The shape of the payoff is a single workflow: build a section in isolation, prove it with tests, register it once, reuse it everywhere. We will walk that in both case studies — SpatialX's visual playground and Alphazed's test-seam approach — then land on a plain decision guide for when to reach for SDUI at all.

Build a section in isolation: the playground (SpatialX)

The first half of the payoff is a playground: a sandbox that renders exactly one section by itself, with nothing else on the page. In SpatialX it is Playwright-based (Playwright is a browser-automation tool) and gives you a live preview, a props panel (a form for feeding the section different inputs by hand), and a suite of automated tests that assert the section behaves. You build and verify the section off to the side, away from any real page.

The direction this is heading is worth naming: increasingly, an AI agent generates the section component and the tests act as the judge — the section is "done" when the tests pass in the playground, no matter who or what wrote it. Isolation is what makes that safe. A section that only renders correctly inside a specific page cannot be judged on its own; a section built in a playground can.

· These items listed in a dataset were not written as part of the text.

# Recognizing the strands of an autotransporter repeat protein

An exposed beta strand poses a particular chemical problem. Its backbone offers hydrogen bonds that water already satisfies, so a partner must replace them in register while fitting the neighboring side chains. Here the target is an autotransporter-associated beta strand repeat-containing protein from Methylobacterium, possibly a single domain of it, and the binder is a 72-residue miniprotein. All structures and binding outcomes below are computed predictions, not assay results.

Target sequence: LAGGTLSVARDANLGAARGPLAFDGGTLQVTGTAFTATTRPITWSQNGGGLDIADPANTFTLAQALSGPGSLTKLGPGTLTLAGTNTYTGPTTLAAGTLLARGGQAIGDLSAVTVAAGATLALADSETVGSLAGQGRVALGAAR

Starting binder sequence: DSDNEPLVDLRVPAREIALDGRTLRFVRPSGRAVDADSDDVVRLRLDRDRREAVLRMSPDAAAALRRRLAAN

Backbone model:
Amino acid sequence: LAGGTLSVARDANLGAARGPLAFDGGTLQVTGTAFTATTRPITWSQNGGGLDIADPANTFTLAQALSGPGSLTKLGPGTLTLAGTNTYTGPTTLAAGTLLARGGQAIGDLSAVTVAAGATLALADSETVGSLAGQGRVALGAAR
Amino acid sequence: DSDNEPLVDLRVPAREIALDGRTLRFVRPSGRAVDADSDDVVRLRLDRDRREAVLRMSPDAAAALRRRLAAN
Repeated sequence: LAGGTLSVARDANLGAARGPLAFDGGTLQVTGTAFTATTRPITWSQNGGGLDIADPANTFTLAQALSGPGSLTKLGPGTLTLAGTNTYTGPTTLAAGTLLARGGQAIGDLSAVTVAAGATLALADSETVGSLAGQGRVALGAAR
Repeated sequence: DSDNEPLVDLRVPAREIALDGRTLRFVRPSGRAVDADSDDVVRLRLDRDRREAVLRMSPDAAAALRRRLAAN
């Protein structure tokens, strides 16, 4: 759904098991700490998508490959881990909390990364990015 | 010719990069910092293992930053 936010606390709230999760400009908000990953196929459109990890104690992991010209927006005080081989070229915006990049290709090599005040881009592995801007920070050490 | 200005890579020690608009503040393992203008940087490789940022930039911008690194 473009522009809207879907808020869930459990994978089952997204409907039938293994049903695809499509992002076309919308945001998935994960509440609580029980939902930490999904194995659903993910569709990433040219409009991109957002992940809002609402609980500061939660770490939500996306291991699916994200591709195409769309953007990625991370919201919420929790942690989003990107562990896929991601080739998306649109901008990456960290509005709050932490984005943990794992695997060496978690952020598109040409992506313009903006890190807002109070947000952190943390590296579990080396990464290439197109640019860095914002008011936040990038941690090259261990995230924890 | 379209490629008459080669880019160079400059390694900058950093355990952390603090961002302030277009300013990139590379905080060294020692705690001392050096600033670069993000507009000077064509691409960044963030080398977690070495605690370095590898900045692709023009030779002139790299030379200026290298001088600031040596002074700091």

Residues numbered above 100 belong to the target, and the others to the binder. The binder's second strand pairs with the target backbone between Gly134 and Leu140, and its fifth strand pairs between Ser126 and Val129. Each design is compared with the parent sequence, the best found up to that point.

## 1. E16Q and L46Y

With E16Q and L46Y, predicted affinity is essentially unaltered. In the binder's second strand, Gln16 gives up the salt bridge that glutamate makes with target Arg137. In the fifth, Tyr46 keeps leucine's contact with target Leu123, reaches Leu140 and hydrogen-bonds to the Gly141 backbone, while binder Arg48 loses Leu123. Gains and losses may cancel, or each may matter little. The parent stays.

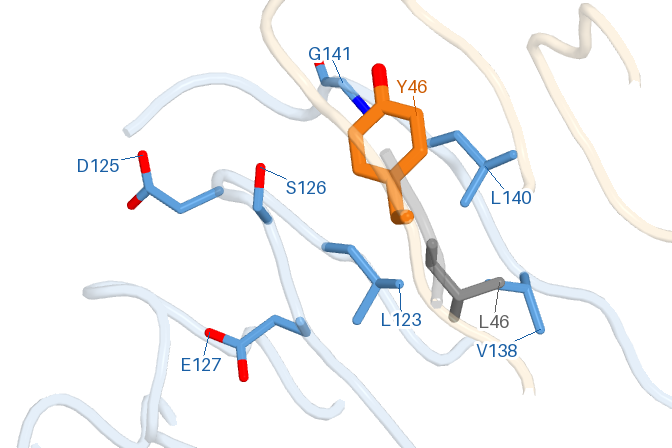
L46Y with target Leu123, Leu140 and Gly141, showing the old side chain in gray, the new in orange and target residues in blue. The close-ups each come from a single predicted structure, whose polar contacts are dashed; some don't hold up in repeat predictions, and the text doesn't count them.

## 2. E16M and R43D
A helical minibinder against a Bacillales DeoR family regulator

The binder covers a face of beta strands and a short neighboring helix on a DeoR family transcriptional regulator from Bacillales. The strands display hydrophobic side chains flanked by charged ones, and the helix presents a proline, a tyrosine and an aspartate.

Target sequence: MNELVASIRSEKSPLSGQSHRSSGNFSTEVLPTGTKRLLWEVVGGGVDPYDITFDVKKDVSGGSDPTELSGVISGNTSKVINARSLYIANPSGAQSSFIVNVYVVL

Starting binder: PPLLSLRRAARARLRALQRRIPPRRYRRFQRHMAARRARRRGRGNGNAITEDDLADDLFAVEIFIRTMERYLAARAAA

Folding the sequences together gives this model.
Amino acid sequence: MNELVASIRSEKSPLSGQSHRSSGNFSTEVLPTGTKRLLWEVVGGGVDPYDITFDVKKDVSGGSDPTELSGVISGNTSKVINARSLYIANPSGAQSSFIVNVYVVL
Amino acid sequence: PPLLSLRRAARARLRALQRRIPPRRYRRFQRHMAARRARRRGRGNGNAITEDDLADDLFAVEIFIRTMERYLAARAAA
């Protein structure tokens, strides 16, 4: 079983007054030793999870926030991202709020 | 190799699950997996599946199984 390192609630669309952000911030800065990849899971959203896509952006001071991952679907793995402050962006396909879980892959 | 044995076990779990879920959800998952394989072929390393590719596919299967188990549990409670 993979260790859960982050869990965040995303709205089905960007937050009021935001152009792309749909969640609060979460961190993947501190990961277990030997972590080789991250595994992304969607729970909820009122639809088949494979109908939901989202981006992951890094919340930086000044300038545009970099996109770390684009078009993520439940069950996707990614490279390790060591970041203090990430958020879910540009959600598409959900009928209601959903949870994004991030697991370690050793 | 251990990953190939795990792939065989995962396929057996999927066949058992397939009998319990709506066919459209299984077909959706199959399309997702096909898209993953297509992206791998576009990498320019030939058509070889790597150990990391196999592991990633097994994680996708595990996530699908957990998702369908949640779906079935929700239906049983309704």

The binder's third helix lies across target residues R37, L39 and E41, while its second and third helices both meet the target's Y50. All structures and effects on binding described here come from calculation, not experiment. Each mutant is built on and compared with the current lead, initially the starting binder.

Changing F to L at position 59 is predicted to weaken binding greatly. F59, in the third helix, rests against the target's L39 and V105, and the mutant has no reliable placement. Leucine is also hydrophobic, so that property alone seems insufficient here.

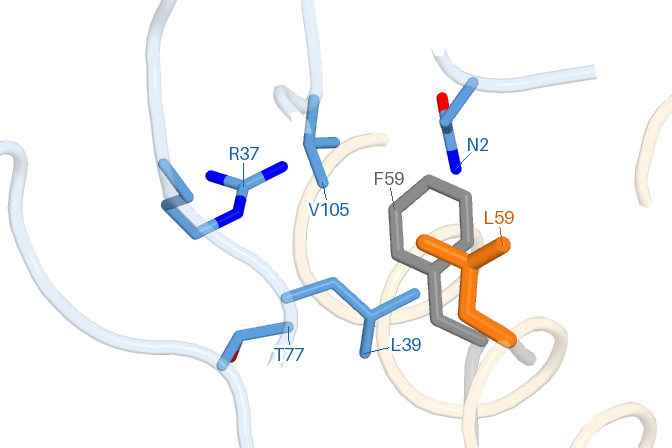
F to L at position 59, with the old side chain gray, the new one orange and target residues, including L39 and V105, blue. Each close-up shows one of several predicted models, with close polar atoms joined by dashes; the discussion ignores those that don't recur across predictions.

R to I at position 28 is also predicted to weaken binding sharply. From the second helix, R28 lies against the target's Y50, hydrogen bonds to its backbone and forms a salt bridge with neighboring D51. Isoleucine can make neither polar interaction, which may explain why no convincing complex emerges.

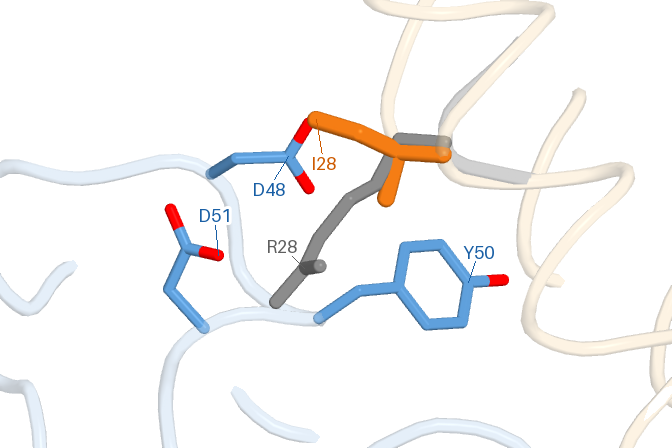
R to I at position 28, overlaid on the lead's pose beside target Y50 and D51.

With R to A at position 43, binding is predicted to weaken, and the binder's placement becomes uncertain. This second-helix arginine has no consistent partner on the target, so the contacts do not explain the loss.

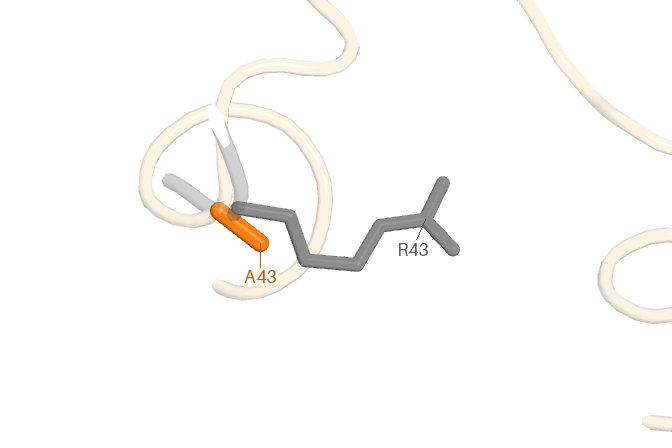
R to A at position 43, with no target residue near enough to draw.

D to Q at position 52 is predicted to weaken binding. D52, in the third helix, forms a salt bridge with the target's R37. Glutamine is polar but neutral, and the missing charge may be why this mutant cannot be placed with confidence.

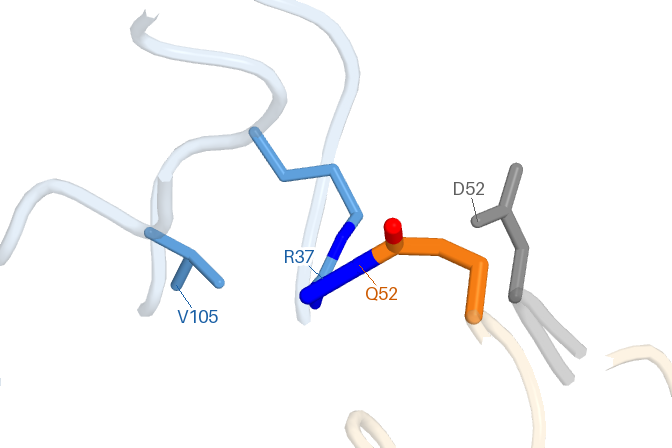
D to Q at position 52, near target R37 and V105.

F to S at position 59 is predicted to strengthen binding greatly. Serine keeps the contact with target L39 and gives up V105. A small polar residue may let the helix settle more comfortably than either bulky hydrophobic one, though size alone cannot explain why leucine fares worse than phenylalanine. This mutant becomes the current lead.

Reuse everywhere: one Stats section, many pages

The second half is reuse. Once a section passes in the playground, it is registered once — a single type → component entry — and from then on any page that lists that type gets it. There is no per-page copy of the component; the registry is the one source. This is the DRY (Don't Repeat Yourself) and SRP (Single Responsibility) discipline from Day 4 paying off at the section level.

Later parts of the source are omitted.